Sometime over the weekend, the vandals tore apart planters, broke wooden benches, shattered a ladder and ripped out hoses that were used for an irrigation system at Global Family Elementary School on 40th Avenue in East Oakland. A school staff member discovered the damage Monday, leaving the school’s principal with a simple question: “Why would something like this happen?”
“It’s a little disheartening,” said Principal Juan Vaca, who added that it was “an opportunity for us to connect and come together.”
The garden was revitalized during the winter of the 2022-23 school year with the aid of KABOOM! and the Currys’ Eat. Learn. Play. Foundation. With a few other partners, they helped fund the installation of eight new gardening beds and several wooden benches for children to sit and enjoy the numerous flowering trees and plants bursting in shades of red and orange.

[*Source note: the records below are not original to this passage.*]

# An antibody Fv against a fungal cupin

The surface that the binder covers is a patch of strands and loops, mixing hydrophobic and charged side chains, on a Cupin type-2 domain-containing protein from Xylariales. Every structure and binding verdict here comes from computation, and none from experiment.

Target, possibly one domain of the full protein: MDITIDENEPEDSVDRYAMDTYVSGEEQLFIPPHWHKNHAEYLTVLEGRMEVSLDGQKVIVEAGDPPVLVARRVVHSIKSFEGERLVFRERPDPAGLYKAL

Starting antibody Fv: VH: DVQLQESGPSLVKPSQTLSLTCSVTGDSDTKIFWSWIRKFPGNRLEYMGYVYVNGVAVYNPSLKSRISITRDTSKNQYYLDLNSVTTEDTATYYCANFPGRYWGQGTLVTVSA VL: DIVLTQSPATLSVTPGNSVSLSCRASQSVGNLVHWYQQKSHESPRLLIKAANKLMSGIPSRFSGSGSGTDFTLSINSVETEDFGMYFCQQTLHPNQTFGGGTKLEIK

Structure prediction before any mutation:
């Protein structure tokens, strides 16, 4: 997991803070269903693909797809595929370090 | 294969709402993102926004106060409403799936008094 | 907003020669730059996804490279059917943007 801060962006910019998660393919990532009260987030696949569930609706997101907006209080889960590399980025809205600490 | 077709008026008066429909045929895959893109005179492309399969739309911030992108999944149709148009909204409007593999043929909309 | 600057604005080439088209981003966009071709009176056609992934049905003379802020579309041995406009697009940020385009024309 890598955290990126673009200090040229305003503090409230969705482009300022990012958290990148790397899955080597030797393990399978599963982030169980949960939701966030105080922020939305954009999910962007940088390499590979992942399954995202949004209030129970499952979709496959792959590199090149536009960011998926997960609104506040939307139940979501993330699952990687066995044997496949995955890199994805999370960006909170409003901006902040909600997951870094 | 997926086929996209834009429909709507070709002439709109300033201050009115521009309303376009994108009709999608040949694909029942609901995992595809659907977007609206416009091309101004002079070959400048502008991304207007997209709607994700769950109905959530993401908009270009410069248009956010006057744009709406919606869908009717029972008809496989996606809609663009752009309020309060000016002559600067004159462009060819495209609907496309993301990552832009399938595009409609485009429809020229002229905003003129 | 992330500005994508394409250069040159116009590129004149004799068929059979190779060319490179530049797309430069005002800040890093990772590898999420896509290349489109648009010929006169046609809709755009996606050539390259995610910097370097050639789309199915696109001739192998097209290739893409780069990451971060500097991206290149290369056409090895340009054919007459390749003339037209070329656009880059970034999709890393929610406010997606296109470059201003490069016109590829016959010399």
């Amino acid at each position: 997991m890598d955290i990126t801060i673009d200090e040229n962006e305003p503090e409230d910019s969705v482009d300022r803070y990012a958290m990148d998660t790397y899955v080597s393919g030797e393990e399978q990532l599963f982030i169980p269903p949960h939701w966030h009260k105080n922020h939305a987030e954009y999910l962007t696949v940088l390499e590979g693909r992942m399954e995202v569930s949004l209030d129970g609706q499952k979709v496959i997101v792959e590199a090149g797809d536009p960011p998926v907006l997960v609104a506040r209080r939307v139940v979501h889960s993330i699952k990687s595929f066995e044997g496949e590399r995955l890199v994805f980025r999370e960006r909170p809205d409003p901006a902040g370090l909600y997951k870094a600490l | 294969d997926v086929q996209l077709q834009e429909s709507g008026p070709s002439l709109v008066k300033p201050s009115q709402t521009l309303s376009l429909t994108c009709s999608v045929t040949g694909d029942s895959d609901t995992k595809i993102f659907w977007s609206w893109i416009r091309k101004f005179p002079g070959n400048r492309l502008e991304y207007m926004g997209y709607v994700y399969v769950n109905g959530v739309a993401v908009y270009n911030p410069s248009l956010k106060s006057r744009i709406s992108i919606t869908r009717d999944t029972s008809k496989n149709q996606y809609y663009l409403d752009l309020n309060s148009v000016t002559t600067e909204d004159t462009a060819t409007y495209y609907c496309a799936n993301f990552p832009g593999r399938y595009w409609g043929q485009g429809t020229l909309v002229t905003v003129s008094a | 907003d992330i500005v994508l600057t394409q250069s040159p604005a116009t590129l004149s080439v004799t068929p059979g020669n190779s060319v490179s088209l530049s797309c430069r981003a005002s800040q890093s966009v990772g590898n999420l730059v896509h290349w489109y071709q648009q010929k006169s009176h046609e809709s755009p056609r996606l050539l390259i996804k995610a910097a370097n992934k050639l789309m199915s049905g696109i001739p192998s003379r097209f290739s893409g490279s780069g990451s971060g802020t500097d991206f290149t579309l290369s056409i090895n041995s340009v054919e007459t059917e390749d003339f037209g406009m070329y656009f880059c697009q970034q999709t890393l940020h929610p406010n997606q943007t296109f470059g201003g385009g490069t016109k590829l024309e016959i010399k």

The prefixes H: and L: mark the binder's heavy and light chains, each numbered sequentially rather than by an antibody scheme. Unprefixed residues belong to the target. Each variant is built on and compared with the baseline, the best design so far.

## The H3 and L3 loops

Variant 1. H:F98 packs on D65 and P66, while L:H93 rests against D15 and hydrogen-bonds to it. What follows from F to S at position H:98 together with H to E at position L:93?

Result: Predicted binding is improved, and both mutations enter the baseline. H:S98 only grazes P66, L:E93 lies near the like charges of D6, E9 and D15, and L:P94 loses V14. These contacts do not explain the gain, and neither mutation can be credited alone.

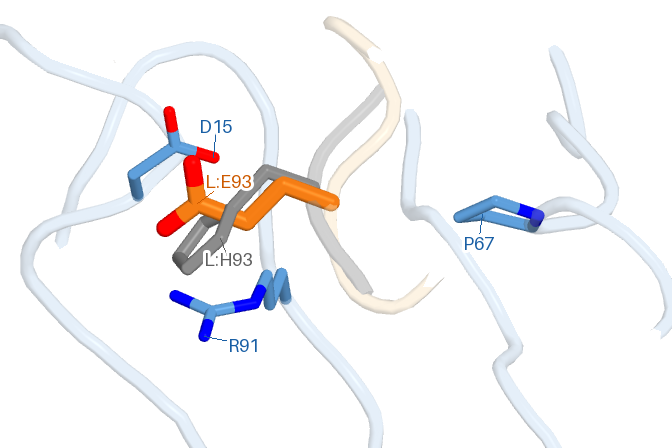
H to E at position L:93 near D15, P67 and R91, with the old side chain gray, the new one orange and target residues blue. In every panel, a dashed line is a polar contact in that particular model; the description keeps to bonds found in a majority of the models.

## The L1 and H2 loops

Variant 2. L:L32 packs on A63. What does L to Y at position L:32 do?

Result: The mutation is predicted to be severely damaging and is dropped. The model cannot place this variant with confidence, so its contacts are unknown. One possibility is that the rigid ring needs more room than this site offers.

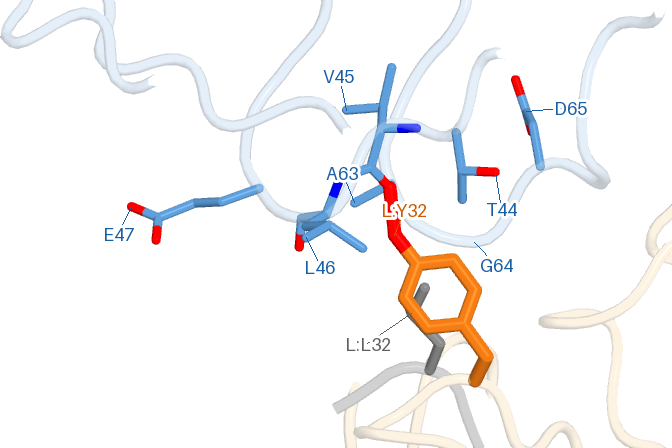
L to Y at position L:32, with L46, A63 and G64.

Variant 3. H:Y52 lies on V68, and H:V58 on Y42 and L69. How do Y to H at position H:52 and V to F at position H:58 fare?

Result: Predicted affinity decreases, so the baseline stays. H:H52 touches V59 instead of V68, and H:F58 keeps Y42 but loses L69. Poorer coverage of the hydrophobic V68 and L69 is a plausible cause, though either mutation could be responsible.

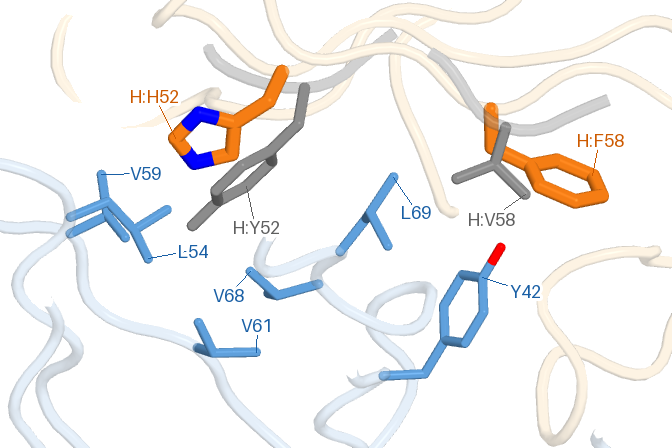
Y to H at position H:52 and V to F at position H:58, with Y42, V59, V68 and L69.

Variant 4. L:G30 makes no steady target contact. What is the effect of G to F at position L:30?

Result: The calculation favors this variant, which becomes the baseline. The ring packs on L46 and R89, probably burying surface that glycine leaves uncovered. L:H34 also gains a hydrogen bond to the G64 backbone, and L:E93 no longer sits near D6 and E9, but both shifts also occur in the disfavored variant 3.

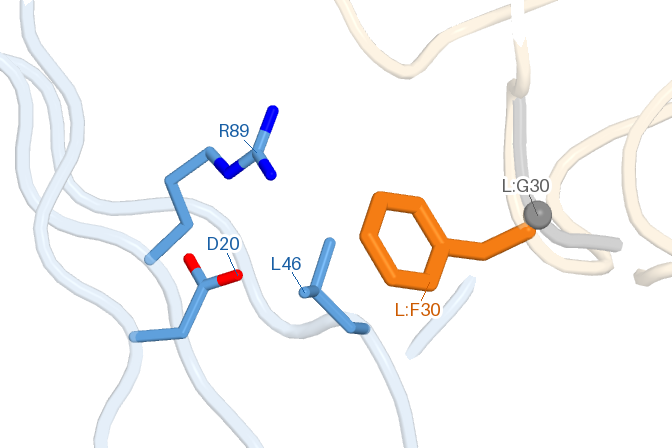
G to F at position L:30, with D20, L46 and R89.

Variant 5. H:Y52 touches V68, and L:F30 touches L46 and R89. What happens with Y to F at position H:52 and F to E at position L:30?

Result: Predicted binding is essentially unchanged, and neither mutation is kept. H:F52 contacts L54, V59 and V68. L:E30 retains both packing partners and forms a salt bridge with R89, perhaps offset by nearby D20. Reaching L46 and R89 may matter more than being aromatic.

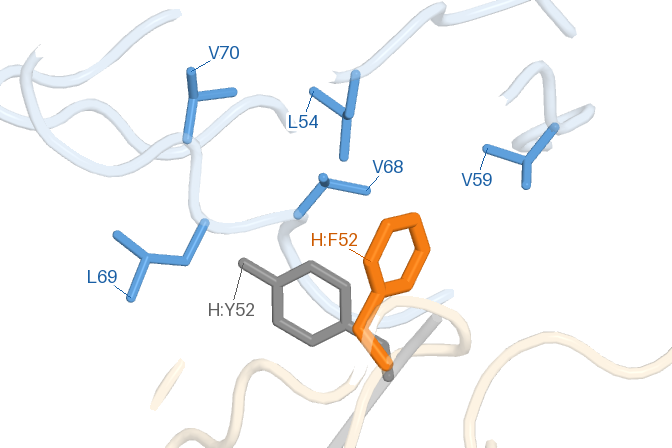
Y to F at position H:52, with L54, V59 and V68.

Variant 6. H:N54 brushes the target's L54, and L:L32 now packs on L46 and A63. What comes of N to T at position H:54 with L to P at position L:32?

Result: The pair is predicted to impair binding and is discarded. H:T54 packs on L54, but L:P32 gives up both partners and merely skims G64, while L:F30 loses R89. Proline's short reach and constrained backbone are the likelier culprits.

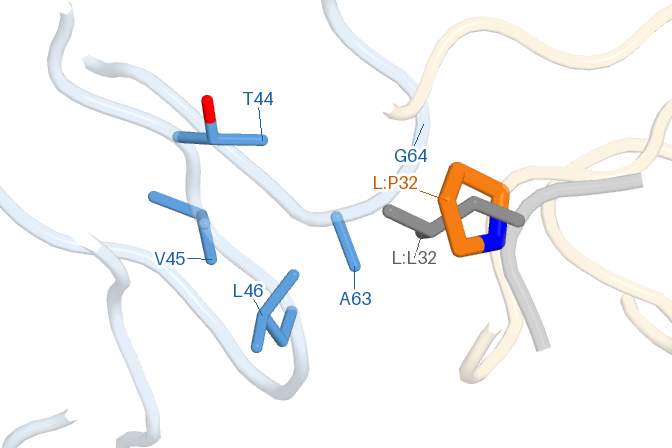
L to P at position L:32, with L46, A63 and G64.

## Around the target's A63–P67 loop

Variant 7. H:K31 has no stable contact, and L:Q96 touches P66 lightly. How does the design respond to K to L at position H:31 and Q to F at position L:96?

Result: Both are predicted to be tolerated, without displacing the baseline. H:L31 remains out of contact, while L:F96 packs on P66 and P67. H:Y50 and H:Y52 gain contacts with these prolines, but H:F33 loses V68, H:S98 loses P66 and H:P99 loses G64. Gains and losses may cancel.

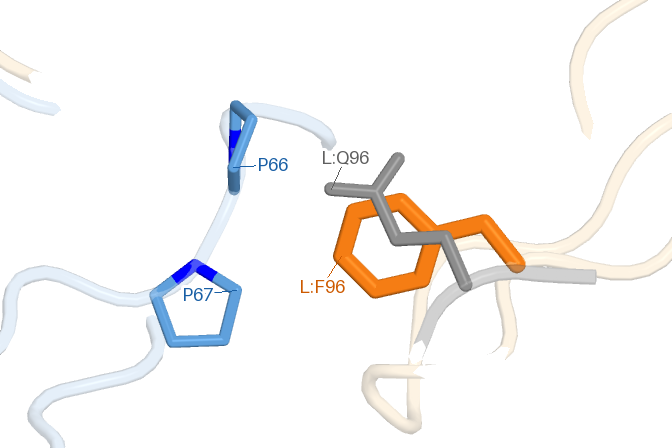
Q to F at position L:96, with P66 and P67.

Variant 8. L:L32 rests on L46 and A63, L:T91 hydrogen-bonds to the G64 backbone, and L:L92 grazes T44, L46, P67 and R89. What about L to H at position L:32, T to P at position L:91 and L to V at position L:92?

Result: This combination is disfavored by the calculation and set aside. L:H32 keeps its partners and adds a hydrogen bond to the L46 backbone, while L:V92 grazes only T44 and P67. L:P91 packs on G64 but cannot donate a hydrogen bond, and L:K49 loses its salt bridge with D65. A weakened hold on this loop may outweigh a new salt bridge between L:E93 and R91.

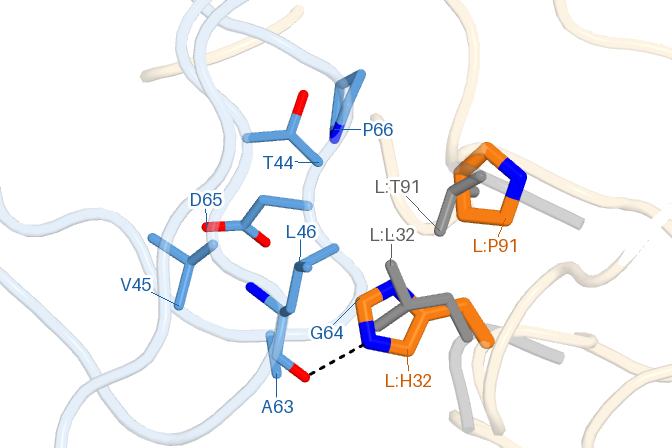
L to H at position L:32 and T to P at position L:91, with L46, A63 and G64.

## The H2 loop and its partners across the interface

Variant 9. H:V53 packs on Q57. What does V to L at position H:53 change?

It was part of a larger renovation project that also included the creation of a new, colorful playground and sports court. The goal was to make the garden more of a “welcoming” space for children to learn where they get their food, Vaca said. To that end, the school partnered with the nonprofit FoodCorps to garden fresh tomatoes, strawberries, peas and other vegetables.

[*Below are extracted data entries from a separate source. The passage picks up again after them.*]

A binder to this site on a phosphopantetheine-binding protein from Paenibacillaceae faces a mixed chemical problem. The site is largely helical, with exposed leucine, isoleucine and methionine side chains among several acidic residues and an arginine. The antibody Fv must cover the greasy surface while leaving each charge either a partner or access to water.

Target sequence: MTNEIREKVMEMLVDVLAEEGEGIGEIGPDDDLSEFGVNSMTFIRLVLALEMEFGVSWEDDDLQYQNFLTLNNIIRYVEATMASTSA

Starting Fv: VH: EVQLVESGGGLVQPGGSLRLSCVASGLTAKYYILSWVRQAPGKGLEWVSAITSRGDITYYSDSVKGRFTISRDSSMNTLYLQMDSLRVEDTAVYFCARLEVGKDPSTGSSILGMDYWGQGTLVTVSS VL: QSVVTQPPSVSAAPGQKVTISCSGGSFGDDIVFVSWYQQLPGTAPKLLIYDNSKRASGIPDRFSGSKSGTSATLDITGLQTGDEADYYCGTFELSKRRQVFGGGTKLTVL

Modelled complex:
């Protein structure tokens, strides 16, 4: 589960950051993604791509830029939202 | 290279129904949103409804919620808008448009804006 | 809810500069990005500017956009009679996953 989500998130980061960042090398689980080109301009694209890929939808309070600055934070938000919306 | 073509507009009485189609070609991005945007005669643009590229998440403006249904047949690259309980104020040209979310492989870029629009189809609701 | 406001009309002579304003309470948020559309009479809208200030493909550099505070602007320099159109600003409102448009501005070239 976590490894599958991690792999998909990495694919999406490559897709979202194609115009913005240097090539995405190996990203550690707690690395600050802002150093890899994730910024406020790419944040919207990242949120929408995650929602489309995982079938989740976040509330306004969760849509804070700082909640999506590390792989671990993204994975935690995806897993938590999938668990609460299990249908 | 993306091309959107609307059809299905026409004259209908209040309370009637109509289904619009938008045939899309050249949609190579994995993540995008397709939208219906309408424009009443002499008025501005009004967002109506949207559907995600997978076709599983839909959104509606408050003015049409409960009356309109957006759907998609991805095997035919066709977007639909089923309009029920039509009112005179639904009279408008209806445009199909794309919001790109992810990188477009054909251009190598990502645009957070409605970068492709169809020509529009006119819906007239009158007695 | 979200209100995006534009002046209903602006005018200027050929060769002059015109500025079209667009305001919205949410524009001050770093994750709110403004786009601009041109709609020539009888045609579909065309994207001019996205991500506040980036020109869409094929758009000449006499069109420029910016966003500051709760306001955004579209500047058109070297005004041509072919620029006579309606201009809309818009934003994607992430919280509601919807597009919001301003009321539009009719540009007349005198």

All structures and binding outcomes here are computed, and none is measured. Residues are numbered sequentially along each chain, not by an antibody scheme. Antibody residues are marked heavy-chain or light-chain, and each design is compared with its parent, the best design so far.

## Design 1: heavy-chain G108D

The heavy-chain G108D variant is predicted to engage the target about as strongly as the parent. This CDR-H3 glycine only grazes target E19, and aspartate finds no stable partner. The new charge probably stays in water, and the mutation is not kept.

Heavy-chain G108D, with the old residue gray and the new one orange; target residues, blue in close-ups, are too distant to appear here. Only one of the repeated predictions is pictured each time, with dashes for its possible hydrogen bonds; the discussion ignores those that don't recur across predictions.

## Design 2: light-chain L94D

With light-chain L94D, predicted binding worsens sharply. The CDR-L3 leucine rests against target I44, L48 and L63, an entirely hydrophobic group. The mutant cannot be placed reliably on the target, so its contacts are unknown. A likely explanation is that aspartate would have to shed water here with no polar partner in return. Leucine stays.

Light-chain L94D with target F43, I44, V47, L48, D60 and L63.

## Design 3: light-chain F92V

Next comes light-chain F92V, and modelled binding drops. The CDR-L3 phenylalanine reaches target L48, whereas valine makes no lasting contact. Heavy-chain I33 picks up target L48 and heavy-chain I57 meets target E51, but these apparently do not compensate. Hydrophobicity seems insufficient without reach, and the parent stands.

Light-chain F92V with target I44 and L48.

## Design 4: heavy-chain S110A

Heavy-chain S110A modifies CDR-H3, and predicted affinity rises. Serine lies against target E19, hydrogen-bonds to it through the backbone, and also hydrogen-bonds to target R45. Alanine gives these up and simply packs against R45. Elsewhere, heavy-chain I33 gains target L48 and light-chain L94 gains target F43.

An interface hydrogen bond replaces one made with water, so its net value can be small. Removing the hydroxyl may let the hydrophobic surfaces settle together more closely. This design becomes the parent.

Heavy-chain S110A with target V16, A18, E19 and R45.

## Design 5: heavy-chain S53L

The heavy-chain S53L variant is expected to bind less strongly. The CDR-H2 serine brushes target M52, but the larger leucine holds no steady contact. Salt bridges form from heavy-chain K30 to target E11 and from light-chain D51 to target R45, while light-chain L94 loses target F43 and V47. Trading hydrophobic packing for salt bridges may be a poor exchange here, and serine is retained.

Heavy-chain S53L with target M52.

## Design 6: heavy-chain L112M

“They get to get their hands dirty in a really constructive way, and see how food is grown and how the food can go to the table,” said John Sasaki, an Oakland Unified School District spokesman. “So this is a really, really important part of the school community.”
On Tuesday, the garden sat in shambles. Concrete bricks forming a wall near the garden’s entrance lay shattered on the ground. Wheelbarrows were overturned, a hay bail was torn apart and plants lay on their sides throughout the garden in broken pots.

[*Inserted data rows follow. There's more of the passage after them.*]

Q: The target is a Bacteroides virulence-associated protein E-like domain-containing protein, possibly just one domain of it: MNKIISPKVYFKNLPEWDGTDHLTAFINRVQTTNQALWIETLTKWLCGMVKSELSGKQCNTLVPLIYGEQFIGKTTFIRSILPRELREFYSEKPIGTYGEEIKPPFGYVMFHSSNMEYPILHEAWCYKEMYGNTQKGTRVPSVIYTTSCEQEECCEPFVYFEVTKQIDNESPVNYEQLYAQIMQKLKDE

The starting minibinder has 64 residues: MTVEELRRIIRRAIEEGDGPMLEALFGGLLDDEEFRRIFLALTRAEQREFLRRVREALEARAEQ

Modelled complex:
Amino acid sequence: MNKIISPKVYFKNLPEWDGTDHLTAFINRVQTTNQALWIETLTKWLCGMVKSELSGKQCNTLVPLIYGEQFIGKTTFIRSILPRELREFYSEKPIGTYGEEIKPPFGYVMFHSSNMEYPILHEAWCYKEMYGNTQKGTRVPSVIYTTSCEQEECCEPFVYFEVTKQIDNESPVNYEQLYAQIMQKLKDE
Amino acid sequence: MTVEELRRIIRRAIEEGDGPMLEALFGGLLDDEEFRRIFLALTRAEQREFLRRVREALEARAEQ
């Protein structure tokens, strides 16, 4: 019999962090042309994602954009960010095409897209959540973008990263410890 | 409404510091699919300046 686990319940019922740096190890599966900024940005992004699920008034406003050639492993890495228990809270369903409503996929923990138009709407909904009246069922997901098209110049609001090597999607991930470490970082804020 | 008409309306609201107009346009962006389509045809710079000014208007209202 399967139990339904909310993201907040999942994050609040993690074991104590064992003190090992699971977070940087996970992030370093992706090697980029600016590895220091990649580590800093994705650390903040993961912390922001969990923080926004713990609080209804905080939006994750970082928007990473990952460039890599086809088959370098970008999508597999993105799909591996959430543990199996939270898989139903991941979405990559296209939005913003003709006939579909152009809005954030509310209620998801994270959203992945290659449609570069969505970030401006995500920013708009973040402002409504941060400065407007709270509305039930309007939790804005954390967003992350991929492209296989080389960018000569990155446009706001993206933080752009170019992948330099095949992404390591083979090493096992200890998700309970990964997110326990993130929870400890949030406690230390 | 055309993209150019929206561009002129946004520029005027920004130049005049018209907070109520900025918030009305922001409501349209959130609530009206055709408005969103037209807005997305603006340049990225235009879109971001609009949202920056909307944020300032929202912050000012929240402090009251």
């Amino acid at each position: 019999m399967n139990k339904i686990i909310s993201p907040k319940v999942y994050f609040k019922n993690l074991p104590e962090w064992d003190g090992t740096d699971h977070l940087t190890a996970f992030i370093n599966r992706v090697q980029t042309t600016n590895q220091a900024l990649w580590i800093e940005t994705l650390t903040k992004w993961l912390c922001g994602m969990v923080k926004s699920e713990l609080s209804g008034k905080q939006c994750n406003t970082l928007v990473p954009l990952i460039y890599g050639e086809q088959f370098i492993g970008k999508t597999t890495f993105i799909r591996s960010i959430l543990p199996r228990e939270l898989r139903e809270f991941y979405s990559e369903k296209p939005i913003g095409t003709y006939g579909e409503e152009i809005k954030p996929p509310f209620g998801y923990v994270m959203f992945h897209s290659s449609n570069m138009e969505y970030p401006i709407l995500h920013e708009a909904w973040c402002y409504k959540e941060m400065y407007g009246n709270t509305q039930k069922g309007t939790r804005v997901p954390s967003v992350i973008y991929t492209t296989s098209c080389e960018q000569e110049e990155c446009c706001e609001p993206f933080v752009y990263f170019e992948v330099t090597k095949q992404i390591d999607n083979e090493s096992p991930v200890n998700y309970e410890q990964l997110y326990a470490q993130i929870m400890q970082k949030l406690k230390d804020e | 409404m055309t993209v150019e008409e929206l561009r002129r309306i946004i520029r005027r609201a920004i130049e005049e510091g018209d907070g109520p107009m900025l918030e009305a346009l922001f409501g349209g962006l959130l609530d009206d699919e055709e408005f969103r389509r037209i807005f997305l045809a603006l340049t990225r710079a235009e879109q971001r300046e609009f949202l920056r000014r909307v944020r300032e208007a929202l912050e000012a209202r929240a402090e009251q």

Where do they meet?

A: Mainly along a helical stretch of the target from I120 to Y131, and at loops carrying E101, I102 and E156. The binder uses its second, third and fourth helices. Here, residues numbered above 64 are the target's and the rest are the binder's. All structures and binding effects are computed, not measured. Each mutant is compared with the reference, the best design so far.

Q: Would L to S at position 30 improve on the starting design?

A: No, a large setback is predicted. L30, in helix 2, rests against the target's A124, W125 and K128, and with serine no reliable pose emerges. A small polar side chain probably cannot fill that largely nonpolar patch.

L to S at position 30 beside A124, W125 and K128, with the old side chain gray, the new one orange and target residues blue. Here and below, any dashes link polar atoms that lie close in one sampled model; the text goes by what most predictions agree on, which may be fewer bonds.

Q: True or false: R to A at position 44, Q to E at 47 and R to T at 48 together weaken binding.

The vandals completely ripped out the plastic piping supplying water to one gardening bed, while either ripping or cutting up piping in multiple other beds. Shards of wooden benches were strewn on the ground. A wooden sign declaring “Your mind is a garden” lay in two pieces beside a tree.
All of the destruction was caught on security cameras. On Tuesday, school and district officials vowed to fix the damage and have the garden ready for children when the next school year begins. They had no estimate for how much the repairs might cost.
“When you see something like this, it just shows us there are people who have these ideas, who think destroying is better than building,” Sasaki said. “And so we want people to know there is a better choice — if you’re someone who thinks it would be funny or fun to go out and do something like this, in Oakland or somewhere else, we want you to make a better choice.”